Work instructions:
Stop after the line containing "The surface that"; retype every line of the data before it exactly, starting from the first.

Dataset excerpts
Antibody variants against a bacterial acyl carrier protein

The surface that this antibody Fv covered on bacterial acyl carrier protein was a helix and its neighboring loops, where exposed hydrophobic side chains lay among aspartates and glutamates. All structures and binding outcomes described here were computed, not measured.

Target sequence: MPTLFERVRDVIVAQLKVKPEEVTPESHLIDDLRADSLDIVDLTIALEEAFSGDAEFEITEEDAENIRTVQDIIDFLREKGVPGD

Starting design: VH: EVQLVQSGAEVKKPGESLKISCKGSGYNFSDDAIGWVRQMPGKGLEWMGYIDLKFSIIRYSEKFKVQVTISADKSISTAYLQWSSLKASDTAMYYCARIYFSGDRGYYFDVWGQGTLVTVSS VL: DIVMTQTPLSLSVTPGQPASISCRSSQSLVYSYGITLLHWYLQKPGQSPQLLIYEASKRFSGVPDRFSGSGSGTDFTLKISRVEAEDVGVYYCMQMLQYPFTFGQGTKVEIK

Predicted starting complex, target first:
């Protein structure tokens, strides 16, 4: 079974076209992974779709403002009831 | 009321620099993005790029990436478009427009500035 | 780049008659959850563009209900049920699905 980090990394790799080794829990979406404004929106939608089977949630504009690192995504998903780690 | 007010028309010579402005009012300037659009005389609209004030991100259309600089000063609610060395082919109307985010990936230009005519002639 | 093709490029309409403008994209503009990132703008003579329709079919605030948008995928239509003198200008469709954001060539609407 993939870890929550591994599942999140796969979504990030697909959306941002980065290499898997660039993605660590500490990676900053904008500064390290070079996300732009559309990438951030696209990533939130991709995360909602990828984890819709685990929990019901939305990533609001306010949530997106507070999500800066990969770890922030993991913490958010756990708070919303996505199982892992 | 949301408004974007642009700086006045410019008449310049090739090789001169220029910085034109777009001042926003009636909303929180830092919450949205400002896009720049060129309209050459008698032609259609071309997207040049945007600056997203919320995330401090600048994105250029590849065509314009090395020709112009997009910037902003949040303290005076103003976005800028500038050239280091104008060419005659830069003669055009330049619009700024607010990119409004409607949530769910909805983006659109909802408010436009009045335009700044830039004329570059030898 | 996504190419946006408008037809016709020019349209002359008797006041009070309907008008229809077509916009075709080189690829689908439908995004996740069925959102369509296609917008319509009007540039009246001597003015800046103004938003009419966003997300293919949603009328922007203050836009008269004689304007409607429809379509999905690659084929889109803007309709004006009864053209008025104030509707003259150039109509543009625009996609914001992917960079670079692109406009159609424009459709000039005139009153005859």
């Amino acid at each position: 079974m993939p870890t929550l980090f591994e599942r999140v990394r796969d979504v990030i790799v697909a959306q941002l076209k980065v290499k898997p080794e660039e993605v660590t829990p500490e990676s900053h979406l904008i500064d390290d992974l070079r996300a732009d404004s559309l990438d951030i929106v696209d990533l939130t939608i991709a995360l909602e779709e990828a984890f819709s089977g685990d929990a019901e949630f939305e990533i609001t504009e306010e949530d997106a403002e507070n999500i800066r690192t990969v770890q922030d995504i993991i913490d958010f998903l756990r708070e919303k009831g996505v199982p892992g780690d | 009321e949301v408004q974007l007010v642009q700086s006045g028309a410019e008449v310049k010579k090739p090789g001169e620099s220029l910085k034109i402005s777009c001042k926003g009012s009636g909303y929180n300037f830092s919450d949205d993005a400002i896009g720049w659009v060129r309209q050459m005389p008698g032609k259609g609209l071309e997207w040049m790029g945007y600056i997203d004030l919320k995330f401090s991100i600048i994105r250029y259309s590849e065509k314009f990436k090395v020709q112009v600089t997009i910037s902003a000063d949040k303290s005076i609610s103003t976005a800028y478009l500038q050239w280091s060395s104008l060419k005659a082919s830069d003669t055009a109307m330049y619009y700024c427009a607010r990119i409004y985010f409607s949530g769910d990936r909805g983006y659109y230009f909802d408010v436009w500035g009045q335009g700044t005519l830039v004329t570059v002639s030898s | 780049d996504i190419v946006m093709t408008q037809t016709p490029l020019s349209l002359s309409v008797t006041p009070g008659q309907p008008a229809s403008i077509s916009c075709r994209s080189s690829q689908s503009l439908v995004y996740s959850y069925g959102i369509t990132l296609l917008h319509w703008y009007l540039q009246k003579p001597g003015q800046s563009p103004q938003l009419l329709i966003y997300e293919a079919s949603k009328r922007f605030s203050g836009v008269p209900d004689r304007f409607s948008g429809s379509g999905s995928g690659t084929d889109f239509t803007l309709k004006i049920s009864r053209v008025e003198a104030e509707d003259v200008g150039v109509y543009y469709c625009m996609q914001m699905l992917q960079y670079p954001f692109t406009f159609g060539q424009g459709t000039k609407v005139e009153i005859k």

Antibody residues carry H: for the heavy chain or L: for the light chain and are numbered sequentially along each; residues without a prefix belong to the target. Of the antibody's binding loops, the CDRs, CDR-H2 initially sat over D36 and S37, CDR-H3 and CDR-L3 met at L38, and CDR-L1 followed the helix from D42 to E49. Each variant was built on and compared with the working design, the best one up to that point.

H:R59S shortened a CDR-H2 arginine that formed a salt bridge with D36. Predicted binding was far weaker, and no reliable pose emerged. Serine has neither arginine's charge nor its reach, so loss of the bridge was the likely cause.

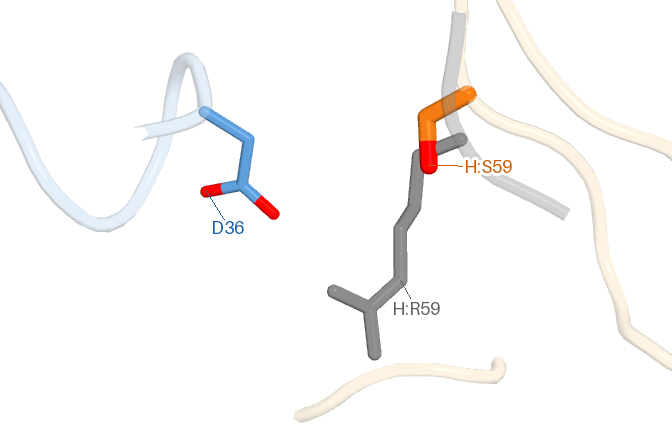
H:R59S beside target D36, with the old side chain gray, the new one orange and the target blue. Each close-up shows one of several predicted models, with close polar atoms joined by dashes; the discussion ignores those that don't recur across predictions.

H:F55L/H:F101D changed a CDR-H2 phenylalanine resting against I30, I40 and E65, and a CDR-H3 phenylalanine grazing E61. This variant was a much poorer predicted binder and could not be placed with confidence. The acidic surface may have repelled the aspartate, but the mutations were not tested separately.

Answer to the exercise:
Antibody variants against a bacterial acyl carrier protein

The surface that this antibody Fv covered on bacterial acyl carrier protein was a helix and its neighboring loops, where exposed hydrophobic side chains lay among aspartates and glutamates. All structures and binding outcomes described here were computed, not measured.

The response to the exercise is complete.